* WORK TO BE COMPLETED: Quote only the lines from the top of the listing below down to and including the line with "structure tokens, strides".

* EXERCISE MATERIAL:
○ ○ ○ ○

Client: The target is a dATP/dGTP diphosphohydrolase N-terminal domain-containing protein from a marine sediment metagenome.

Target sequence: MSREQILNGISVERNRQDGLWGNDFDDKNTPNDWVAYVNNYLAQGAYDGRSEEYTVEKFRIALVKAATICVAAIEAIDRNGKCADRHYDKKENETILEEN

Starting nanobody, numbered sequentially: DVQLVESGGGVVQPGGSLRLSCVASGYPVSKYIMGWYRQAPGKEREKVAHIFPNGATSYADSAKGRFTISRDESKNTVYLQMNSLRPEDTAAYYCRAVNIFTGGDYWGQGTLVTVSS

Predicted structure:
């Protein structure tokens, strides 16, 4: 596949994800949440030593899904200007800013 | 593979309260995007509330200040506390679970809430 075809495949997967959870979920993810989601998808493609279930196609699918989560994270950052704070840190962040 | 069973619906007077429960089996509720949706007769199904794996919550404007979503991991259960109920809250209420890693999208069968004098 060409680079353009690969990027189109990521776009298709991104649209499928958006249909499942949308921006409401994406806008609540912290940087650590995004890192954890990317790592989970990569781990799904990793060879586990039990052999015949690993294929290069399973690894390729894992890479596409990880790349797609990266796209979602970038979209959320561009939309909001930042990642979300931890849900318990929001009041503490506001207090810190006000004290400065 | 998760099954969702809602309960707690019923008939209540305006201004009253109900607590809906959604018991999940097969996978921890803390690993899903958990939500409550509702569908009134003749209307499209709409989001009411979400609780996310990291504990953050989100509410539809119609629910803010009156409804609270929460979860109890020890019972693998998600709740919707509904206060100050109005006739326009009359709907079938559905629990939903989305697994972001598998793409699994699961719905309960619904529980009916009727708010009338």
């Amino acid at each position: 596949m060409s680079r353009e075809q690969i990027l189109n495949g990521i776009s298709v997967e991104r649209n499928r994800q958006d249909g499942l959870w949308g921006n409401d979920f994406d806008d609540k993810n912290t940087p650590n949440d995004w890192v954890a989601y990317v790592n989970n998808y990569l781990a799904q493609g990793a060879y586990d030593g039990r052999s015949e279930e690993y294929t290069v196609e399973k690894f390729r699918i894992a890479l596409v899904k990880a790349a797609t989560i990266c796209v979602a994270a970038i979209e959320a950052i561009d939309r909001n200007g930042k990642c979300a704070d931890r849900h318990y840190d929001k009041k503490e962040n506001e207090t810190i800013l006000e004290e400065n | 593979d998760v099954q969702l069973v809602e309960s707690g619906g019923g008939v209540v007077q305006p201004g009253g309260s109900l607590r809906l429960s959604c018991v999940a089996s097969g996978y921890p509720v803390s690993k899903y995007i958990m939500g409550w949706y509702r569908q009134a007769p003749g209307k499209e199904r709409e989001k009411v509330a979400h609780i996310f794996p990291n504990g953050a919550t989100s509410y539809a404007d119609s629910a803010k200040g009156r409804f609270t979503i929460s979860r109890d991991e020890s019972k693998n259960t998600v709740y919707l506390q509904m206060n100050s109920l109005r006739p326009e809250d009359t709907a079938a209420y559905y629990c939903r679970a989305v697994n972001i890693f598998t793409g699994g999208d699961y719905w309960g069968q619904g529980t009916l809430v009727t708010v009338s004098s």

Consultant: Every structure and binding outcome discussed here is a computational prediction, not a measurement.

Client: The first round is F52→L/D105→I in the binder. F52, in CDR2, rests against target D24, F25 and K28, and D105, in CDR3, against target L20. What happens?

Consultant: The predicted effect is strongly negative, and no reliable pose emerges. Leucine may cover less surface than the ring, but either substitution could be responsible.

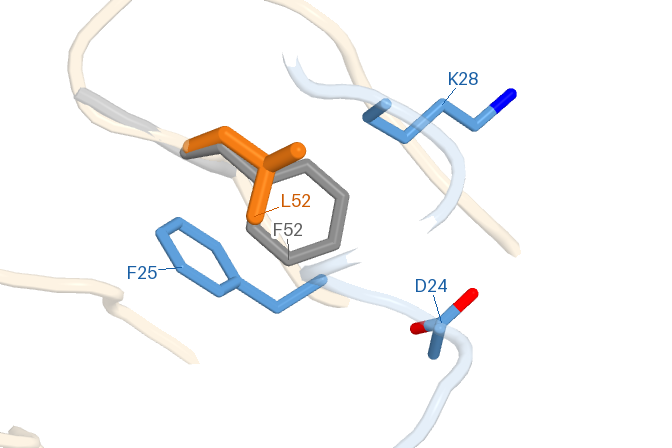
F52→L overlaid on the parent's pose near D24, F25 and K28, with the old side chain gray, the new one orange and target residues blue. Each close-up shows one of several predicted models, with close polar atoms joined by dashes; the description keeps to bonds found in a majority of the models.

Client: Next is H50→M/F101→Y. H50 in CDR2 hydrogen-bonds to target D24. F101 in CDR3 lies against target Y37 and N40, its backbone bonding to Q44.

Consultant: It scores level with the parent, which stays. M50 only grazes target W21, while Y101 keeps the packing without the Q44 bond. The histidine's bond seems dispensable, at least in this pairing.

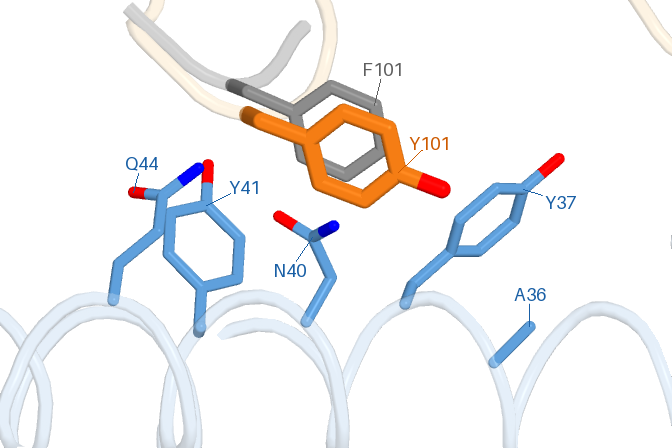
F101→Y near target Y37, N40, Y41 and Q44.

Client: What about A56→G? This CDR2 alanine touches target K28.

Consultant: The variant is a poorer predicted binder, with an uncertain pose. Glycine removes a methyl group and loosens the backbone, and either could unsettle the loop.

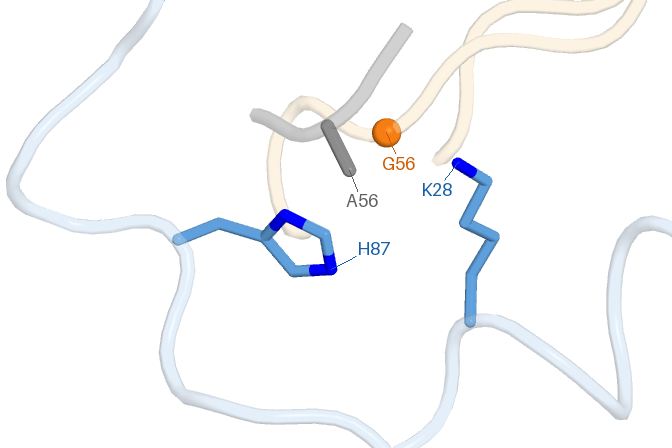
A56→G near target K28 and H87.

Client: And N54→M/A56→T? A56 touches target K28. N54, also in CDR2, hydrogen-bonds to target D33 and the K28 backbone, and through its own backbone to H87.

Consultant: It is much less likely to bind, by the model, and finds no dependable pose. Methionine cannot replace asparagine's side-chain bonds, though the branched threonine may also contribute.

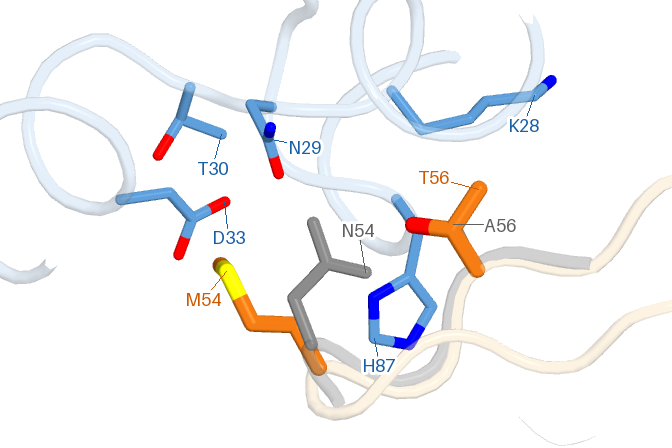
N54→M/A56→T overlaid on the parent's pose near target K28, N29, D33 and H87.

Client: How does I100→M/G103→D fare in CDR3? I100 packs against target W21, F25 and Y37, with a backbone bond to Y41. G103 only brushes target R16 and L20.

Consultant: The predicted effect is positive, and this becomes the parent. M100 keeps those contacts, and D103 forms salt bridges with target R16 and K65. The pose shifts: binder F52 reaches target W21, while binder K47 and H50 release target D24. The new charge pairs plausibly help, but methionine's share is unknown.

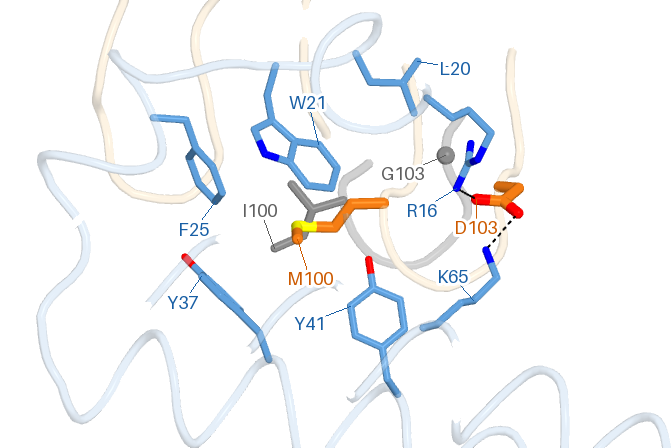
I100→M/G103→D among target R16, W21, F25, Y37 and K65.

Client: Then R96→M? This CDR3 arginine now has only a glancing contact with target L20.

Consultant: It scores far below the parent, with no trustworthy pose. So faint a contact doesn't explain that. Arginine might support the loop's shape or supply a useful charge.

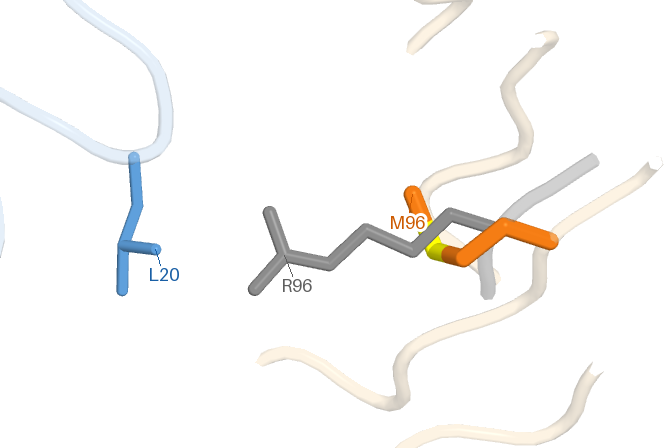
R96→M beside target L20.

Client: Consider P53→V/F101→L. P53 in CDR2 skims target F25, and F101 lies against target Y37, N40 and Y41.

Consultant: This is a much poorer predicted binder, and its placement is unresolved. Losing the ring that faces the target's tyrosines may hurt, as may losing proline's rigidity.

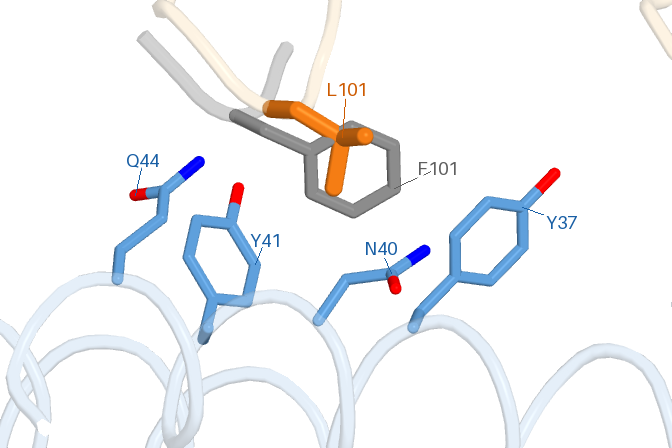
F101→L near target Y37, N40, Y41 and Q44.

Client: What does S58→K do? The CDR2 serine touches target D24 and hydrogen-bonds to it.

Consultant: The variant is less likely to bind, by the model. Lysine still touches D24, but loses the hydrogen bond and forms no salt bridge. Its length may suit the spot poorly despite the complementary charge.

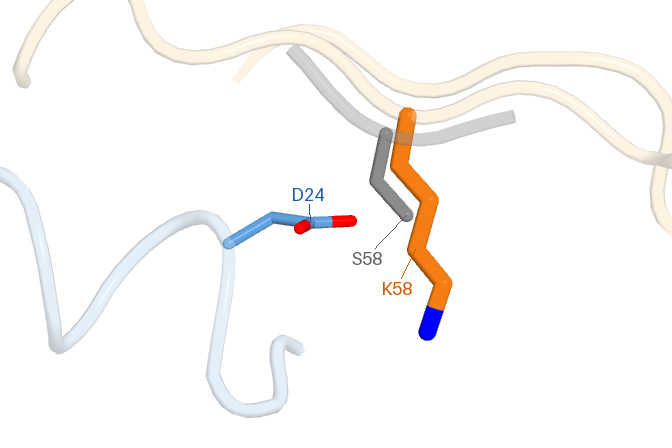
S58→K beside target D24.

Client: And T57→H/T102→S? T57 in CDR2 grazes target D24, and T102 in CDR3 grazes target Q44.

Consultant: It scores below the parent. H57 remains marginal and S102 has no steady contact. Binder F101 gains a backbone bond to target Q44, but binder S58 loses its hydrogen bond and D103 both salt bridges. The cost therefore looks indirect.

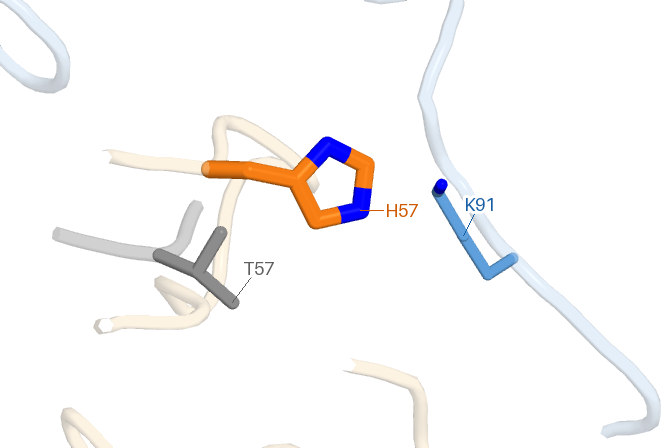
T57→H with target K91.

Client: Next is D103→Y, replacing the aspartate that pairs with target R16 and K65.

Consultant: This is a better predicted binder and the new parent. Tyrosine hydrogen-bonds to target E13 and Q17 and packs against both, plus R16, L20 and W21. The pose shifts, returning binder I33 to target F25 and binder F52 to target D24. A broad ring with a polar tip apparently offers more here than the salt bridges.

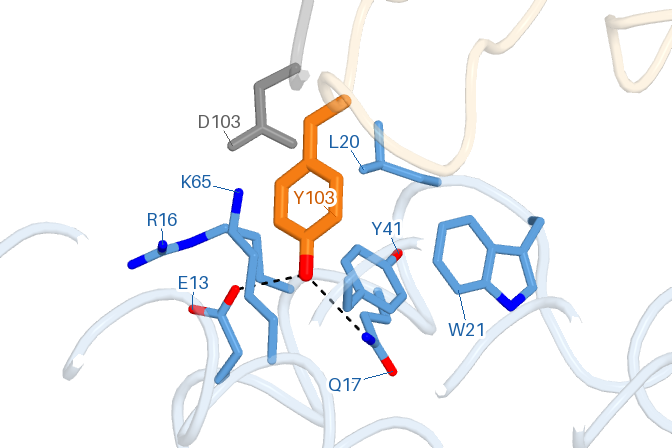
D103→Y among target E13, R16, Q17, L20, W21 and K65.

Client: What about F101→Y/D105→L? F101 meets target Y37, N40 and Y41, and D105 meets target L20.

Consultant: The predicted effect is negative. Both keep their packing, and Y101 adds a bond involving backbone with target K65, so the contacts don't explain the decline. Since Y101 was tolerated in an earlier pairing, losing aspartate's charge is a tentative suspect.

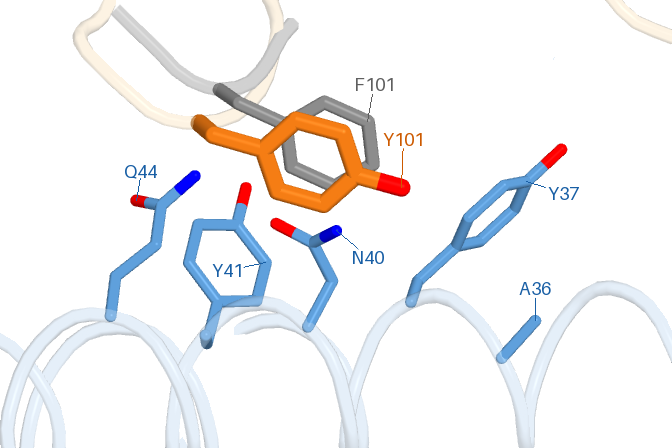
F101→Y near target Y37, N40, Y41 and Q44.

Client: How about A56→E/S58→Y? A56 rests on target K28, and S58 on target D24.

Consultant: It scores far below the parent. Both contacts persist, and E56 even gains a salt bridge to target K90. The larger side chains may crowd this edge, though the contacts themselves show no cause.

○ ○ ○ ○

* EXERCISE RESULT:
Client: The target is a dATP/dGTP diphosphohydrolase N-terminal domain-containing protein from a marine sediment metagenome.

Target sequence: MSREQILNGISVERNRQDGLWGNDFDDKNTPNDWVAYVNNYLAQGAYDGRSEEYTVEKFRIALVKAATICVAAIEAIDRNGKCADRHYDKKENETILEEN

Starting nanobody, numbered sequentially: DVQLVESGGGVVQPGGSLRLSCVASGYPVSKYIMGWYRQAPGKEREKVAHIFPNGATSYADSAKGRFTISRDESKNTVYLQMNSLRPEDTAAYYCRAVNIFTGGDYWGQGTLVTVSS

Predicted structure:
């Protein structure tokens, strides 16, 4: 596949994800949440030593899904200007800013 | 593979309260995007509330200040506390679970809430 075809495949997967959870979920993810989601998808493609279930196609699918989560994270950052704070840190962040 | 069973619906007077429960089996509720949706007769199904794996919550404007979503991991259960109920809250209420890693999208069968004098 060409680079353009690969990027189109990521776009298709991104649209499928958006249909499942949308921006409401994406806008609540912290940087650590995004890192954890990317790592989970990569781990799904990793060879586990039990052999015949690993294929290069399973690894390729894992890479596409990880790349797609990266796209979602970038979209959320561009939309909001930042990642979300931890849900318990929001009041503490506001207090810190006000004290400065 | 998760099954969702809602309960707690019923008939209540305006201004009253109900607590809906959604018991999940097969996978921890803390690993899903958990939500409550509702569908009134003749209307499209709409989001009411979400609780996310990291504990953050989100509410539809119609629910803010009156409804609270929460979860109890020890019972693998998600709740919707509904206060100050109005006739326009009359709907079938559905629990939903989305697994972001598998793409699994699961719905309960619904529980009916009727708010009338």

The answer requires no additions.